El caso se inició a partir de los audios y datos que brindó un informante de la Administración de Control de Drogas (DEA, por su sigla en inglés), quien en diferentes reuniones grabó conversaciones en las que, supuestamente, Dávila habló sobre cómo garantizaba el viaje de aeronaves hacia Estados Unidos, que incluían la escolta armada.
Según la acusación, el “Macho” Dávila, aprovechó sus conocimientos como exjefe de la Felcn, para garantizar el cargamento.
Dávila llegó al cargo, luego de una larga carrera ligada a unidades de inteligencia de lucha contra el narcotráfico, parte de la cual la cumplió junto a Rojas y su hermano el coronel Alex Rojas, que el año de su captura ocupaba el cargo de Inspector General de la Policía.
En 2019, el presidente Morales y el ministro de Gobierno, Carlos Romero, aprobaron la designación de Dávila en uno de los cargos más importantes en la lucha contra las drogas.
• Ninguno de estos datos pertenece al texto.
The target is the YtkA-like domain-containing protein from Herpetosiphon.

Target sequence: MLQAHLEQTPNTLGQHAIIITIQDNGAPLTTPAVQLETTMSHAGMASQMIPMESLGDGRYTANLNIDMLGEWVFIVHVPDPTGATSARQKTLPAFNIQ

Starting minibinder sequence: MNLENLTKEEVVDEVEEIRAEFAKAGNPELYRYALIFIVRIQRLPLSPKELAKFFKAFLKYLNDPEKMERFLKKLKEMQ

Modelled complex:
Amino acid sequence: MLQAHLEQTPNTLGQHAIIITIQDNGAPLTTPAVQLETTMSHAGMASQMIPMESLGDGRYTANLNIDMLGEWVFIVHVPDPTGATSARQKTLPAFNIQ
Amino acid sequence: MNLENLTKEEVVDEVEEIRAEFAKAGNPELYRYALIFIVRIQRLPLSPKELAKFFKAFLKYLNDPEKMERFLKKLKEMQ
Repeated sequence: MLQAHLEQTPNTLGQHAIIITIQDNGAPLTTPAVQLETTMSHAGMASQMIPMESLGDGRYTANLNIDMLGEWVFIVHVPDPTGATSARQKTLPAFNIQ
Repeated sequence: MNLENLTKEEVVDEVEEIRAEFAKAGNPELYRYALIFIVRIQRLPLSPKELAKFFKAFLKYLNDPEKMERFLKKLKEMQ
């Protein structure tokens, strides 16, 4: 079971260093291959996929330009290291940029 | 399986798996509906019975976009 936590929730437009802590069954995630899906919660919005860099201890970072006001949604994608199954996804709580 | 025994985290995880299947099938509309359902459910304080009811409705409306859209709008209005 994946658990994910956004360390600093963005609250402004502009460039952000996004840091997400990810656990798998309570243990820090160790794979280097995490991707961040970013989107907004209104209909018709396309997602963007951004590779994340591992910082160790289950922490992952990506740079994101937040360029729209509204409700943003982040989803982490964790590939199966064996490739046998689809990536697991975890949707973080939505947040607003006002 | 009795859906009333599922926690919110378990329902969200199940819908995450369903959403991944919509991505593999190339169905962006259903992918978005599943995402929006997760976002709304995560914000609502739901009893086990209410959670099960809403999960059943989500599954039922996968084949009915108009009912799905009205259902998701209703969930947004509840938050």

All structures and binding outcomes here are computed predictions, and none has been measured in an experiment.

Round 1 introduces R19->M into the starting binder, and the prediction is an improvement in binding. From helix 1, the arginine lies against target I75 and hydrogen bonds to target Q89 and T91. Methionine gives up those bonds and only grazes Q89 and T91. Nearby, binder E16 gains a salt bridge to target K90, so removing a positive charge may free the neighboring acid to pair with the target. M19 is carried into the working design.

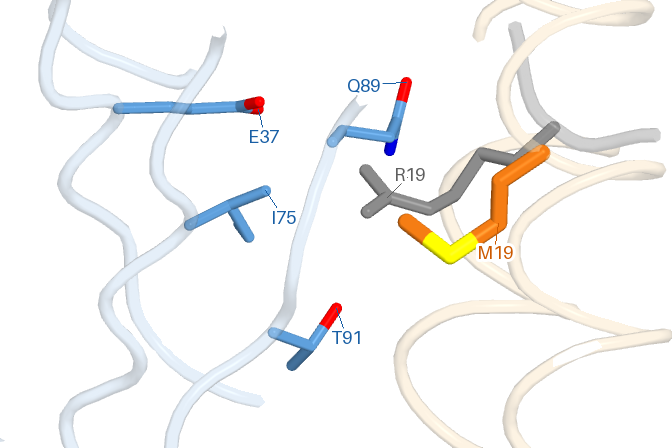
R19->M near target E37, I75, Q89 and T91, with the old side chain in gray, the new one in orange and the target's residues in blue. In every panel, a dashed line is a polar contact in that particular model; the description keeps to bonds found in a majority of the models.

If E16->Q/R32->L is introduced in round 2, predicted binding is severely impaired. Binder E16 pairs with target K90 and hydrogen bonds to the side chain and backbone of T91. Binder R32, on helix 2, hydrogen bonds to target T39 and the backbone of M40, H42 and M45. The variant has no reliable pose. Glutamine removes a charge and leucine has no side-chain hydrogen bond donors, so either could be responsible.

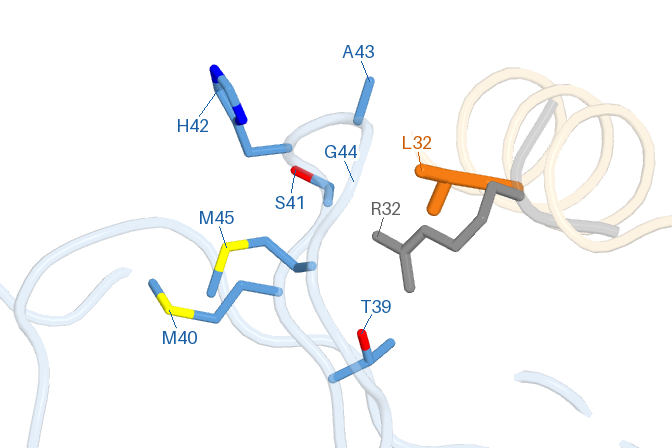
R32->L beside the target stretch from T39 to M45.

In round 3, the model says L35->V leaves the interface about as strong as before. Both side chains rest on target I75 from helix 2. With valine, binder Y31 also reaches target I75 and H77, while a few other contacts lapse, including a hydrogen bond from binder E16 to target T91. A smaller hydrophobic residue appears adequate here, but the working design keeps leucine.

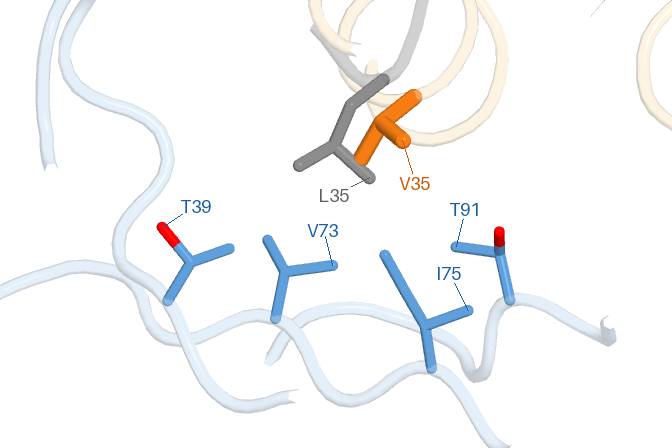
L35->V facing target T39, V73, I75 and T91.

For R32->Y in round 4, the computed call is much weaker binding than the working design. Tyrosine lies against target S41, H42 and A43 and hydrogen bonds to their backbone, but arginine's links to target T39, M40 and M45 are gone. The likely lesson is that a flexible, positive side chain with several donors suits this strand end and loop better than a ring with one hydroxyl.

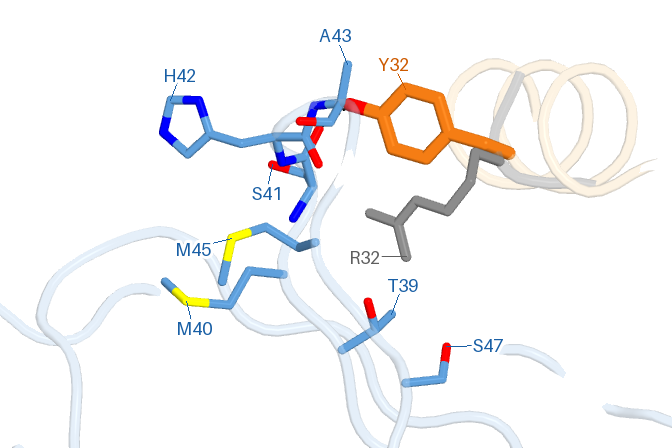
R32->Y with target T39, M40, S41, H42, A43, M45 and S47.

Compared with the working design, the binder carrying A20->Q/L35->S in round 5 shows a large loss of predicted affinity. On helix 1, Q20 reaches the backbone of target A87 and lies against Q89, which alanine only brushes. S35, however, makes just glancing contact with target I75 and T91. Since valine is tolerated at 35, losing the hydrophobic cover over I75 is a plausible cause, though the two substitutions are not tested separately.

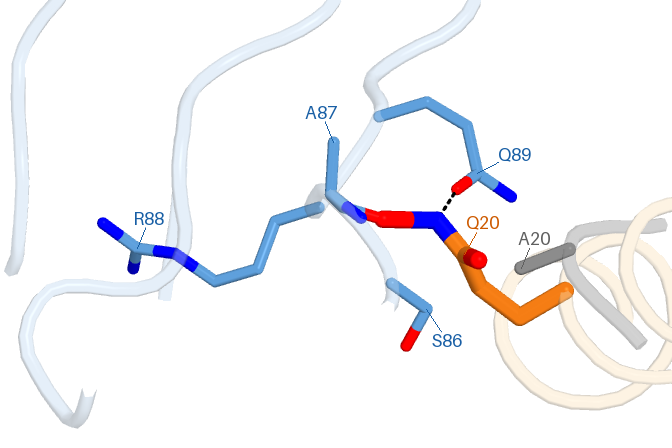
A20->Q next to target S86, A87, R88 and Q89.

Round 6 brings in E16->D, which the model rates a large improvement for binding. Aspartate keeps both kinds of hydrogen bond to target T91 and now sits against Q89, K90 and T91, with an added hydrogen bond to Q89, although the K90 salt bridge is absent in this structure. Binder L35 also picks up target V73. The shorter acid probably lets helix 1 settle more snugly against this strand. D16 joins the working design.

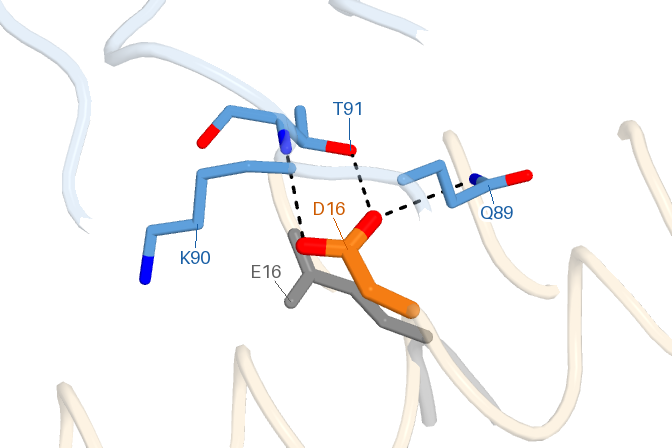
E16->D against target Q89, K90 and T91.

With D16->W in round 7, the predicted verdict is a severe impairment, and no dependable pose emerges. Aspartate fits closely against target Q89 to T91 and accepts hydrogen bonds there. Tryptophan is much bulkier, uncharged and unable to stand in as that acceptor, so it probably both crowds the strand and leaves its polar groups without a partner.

La primera autoridad política sobre Dávila, era el entonces viceministro de Defensa Social y Sustancias Controladas, Felipe Cáceres, quien hace un mes fue aprehendido luego de que se halló un laboratorio de cristalización de cocaína en el terreno en el que trabajaba, en el municipio de Puerto Villarroel del departamento de Cochabamba.
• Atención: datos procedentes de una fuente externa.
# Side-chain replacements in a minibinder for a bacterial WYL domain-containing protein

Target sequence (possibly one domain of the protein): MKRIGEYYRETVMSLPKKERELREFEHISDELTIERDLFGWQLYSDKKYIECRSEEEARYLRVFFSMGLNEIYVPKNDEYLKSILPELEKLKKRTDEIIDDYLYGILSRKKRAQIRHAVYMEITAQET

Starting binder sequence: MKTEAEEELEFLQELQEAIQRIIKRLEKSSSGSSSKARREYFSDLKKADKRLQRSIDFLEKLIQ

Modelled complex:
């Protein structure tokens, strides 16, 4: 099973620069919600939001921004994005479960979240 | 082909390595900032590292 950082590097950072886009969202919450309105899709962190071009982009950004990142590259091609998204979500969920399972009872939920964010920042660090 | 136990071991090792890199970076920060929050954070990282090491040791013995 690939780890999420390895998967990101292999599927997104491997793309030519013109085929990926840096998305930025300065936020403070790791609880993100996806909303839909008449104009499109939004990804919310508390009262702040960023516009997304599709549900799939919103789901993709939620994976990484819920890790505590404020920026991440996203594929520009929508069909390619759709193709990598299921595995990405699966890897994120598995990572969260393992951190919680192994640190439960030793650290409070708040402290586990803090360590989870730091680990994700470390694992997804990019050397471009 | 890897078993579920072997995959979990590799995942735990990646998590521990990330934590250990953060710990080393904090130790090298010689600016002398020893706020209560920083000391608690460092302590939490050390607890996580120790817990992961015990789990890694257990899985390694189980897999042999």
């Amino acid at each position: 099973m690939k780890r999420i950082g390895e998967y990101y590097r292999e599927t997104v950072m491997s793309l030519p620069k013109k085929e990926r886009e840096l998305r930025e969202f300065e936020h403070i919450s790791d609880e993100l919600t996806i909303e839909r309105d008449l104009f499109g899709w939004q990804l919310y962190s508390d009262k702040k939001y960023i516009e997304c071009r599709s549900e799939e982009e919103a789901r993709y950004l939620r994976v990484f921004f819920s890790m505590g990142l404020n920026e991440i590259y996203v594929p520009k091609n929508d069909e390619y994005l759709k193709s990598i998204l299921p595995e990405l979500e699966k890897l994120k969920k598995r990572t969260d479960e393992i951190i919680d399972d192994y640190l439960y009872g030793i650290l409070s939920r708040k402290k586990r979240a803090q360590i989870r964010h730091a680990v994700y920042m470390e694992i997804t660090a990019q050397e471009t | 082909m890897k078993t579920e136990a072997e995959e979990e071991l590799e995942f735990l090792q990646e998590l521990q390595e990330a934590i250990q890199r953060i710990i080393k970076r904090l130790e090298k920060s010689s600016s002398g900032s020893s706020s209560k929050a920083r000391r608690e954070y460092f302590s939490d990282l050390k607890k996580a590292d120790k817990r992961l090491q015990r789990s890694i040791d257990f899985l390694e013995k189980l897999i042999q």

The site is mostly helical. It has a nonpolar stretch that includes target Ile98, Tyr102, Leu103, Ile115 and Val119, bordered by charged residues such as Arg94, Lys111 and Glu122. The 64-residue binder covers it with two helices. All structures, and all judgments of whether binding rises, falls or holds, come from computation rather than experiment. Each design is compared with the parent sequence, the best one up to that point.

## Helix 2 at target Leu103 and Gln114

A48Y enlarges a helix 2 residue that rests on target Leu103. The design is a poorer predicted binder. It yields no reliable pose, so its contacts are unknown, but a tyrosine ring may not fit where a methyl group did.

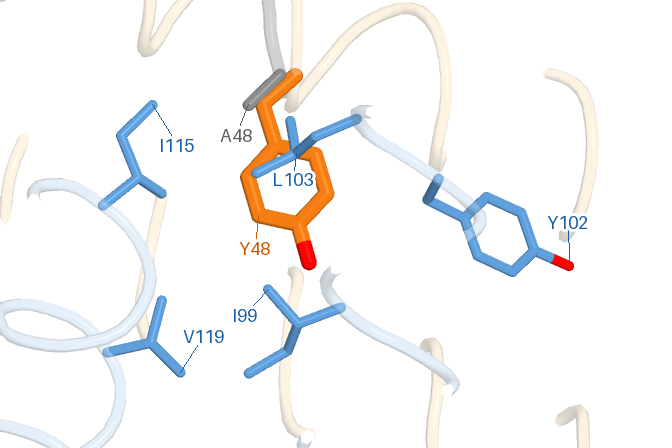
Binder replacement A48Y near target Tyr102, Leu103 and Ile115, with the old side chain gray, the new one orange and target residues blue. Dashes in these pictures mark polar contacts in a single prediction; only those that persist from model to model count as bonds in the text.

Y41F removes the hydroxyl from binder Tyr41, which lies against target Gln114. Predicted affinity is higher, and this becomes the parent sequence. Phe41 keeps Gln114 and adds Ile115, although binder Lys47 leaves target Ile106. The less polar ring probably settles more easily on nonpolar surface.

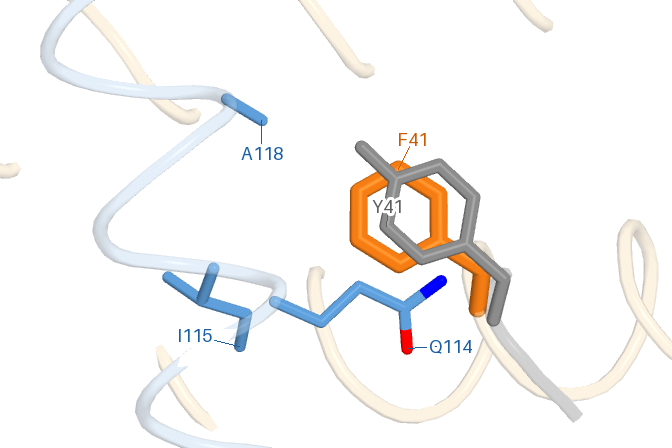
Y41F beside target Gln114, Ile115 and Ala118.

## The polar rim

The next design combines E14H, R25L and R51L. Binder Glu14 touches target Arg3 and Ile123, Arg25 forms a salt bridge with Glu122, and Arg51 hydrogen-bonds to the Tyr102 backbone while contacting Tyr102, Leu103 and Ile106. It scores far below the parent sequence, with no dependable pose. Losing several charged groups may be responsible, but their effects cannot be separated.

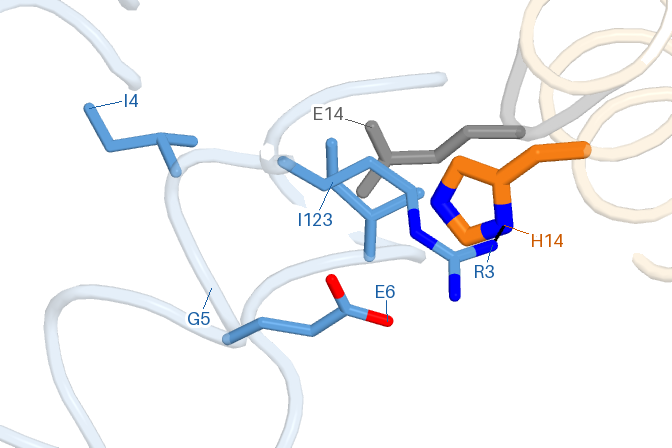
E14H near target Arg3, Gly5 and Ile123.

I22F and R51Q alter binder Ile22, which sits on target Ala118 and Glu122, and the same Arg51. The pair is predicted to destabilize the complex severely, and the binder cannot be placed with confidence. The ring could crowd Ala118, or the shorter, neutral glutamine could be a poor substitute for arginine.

Consultado sobre estos nexos policiales y políticos, entre Dávila, durante el Gobierno de Morales, el diputado Cabezas rechazó que estos impliquen al exmandatario y señaló que involucrarlo, era solo el deseo de “opositores y gente de la derecha al servicio de Estado Unidos. Dávila no era el único comandante y seguro se tiene que investigar si hay otras personas implicadas”, dijo Cabezas a EL DEBER.
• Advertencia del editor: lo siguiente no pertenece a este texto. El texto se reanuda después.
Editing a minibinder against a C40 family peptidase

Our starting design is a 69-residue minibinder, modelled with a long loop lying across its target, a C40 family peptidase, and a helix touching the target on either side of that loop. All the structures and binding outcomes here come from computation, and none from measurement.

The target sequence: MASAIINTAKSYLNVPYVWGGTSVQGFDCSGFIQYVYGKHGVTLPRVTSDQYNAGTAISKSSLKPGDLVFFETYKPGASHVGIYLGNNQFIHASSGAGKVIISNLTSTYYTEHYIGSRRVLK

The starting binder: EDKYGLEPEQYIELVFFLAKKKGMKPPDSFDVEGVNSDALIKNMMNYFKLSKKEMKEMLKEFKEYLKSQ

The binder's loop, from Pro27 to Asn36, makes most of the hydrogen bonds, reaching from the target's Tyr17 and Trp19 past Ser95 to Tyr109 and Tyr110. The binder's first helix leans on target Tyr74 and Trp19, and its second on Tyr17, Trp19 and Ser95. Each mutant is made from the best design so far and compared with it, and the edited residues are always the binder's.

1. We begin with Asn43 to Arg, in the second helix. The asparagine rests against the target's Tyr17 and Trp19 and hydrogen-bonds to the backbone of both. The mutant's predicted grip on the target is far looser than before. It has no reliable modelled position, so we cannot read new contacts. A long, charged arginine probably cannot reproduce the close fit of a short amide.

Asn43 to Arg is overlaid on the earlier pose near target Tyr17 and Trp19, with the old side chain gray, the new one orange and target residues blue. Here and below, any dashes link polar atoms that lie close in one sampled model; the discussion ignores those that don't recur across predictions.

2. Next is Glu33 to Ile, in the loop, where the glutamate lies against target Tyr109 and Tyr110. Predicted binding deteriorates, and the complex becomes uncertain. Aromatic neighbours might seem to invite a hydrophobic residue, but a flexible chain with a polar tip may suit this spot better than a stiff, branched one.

Se debe precisar que, la justicia estadounidense aún no ha emitido una condena con los años de presidio que debería cumplir Dávila en ese país, una sanción que se estima será mayor a los 10 años, de acuerdo a la legislación norteamericana.
Para el diputado electo por el PDC, Manolo Rojas, exabogado defensor de Dávila, en Bolivia no existía prueba alguna contra el exdirector de la Felcn, en relación a delitos de narcotráfico o legitimación de ganancias ilícitas. “No puedo emitir mayor comentario, porque desconozco lo que se haya presentado como prueba en la justicia de Estados Unidos”, afirmó Rojas en contacto con este medio.
En contraparte, el abogado y coronel del servicio pasivo del Ejército, Jorge Santisteban, considera que luego de la lectura del veredicto de culpabilidad dictado contra Dávila, este podría “negociar” para que los años de presidio sean mínimos, pero esto a cambio de información “verificada” sobre otros cómplices ligados al tráfico de drogas a Estados Unidos.
En ese sentido, para Santistevan, Morales y las autoridades políticas y policiales que tuvieron que ver en su designación como director de la Felcn, podrían resultar implicados en el caso iniciado por la DEA.
EL DEBER también buscó la versión de los exministros de Gobierno, Carlos Romero y Eduardo Del Castillo. El primero pidió dar su criterio luego de conocer más de talles del tema.
En caso de Del Castillo, quien supervisó la captura de Dávila en Bolivia, y el cumplimiento de los requisitos en el proceso de su extradición a Estados Unidos, no atendió los llamados.